Die Online-Konsultation richtet sich an Betreiber von Rechenzentren, Energieversorger und Netzbetreiber, Kommunen und Länder, IT-Unternehmen, Glasfasernetzbetreiber, Immobilienentwickler sowie Vertreterinnen und Vertreter der Zivilgesellschaft. Bis zum 21. September 2025 können alle Interessierten ihre Vorschläge beisteuern. Das Ergebnis der Konsultation soll in ein Strategiepapier einfließen, das ein Leitbild für den Rechenzentrumsstandort Deutschland festlegen, zentrale Handlungsfelder definieren und in einem Sofortprogramm konkrete Maß-nahmen benennen soll. Das BMDS nennt bereits mögliche Handlungsfelder der geplanten Strategie.
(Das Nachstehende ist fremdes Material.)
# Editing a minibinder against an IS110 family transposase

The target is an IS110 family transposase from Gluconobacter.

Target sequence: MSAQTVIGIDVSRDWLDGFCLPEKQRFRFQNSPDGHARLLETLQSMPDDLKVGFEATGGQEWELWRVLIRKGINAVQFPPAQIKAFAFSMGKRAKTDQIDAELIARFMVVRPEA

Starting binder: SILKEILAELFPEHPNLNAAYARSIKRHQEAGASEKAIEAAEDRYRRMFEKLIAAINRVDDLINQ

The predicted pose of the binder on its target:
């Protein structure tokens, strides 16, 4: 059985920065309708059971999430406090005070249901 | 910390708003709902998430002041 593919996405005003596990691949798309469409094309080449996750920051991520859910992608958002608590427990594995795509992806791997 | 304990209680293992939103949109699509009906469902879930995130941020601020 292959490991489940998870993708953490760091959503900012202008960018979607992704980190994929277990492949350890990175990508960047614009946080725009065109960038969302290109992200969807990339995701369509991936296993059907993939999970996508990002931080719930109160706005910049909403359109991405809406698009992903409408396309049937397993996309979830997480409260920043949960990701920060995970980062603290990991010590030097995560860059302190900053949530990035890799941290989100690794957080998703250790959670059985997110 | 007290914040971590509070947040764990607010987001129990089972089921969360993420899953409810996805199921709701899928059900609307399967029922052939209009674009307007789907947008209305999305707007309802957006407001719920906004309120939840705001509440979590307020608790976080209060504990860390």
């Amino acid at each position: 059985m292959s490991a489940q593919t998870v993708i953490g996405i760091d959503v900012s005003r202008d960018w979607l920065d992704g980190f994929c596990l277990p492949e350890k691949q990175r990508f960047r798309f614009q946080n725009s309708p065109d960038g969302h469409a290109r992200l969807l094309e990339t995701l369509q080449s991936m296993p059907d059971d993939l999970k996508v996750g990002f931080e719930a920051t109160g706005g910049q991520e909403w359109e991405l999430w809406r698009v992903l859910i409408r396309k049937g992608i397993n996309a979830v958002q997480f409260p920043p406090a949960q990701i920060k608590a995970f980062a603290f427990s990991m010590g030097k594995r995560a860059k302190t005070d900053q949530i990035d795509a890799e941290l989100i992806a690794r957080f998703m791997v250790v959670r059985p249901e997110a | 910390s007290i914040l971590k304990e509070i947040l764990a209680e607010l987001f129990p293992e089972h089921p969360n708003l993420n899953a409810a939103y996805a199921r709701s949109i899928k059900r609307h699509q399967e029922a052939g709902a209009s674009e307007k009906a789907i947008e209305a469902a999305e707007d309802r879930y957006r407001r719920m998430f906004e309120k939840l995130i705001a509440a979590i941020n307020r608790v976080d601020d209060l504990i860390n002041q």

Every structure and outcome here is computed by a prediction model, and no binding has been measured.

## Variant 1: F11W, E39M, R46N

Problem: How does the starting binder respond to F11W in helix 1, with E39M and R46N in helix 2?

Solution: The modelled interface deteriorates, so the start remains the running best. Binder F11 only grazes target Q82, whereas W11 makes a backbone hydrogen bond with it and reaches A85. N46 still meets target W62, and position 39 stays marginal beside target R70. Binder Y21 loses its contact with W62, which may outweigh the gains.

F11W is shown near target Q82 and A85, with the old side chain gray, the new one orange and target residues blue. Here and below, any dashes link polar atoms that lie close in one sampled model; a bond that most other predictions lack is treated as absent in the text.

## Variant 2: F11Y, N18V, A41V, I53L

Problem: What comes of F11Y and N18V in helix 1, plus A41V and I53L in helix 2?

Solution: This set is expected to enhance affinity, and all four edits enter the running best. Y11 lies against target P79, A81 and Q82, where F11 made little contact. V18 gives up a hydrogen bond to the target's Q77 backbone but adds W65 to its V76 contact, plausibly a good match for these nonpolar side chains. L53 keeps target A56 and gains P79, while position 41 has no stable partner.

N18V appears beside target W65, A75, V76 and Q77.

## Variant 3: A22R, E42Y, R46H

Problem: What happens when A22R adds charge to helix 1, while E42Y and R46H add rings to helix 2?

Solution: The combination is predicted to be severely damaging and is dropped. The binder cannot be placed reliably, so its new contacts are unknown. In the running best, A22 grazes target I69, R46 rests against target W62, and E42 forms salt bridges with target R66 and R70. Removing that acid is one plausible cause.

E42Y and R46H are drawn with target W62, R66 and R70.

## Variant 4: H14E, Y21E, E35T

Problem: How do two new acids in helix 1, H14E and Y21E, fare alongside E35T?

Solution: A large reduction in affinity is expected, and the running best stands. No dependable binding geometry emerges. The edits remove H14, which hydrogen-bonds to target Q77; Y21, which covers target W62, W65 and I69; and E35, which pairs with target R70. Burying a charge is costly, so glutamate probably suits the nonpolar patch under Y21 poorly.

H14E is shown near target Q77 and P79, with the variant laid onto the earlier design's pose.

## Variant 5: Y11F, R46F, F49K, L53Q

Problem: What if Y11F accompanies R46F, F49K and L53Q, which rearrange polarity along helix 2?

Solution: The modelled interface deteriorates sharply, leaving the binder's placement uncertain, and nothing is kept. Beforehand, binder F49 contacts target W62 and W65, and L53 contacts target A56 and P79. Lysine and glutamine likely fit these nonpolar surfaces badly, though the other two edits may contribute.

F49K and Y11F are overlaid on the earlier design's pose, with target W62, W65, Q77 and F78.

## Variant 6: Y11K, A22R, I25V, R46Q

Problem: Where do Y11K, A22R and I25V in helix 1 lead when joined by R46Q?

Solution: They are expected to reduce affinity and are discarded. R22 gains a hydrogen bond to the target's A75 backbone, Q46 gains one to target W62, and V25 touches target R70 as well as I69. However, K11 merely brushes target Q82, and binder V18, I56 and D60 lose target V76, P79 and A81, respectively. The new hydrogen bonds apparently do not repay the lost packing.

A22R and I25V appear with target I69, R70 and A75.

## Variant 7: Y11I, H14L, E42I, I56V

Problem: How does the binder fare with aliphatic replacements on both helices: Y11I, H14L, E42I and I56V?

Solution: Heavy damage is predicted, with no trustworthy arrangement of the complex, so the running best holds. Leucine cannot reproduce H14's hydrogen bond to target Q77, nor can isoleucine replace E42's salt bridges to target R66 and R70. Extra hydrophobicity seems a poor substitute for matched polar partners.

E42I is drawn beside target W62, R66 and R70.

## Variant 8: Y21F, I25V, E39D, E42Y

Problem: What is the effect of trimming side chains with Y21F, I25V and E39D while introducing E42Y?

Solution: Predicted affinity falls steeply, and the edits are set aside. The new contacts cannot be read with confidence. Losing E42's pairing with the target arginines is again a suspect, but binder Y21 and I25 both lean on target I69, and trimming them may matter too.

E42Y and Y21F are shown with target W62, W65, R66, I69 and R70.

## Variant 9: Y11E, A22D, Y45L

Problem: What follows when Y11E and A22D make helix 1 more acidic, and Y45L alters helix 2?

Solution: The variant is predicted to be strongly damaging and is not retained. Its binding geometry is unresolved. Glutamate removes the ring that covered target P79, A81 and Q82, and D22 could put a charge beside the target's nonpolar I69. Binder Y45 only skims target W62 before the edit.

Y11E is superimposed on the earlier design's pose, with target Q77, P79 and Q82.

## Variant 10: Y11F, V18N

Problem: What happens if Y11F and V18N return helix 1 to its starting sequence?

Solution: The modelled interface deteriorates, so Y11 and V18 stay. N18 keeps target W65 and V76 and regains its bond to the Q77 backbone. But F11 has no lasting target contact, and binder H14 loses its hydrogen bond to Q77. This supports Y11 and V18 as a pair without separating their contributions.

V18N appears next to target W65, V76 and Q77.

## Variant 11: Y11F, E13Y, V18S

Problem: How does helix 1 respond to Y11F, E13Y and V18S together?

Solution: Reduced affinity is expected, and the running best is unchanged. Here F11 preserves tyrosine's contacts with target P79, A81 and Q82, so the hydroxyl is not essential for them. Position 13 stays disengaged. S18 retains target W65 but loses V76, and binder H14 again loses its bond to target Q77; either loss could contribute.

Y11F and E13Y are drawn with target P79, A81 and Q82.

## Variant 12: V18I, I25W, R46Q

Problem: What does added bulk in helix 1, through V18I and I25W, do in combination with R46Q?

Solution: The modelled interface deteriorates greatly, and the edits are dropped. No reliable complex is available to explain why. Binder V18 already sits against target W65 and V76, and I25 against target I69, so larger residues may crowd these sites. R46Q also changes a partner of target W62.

Diese umfassen demnach:

  • Bessere Rahmenbedingungen, namentlich Planungs- und Genehmigungserleichterungen für neue Rechenzentrumsprojekte,
  • gesicherte Stromversorgung und schnelleren Stromnetzanschluss,
  • die Entwicklung aktueller und neuer Standorte durch integrierte Planung,
  • Rechenzentren für Cloud und KI, Infrastruktur der öffentlichen Verwaltung sowie Supercomputer und
  • Innovation und Nachhaltigkeit durch innovative Technik.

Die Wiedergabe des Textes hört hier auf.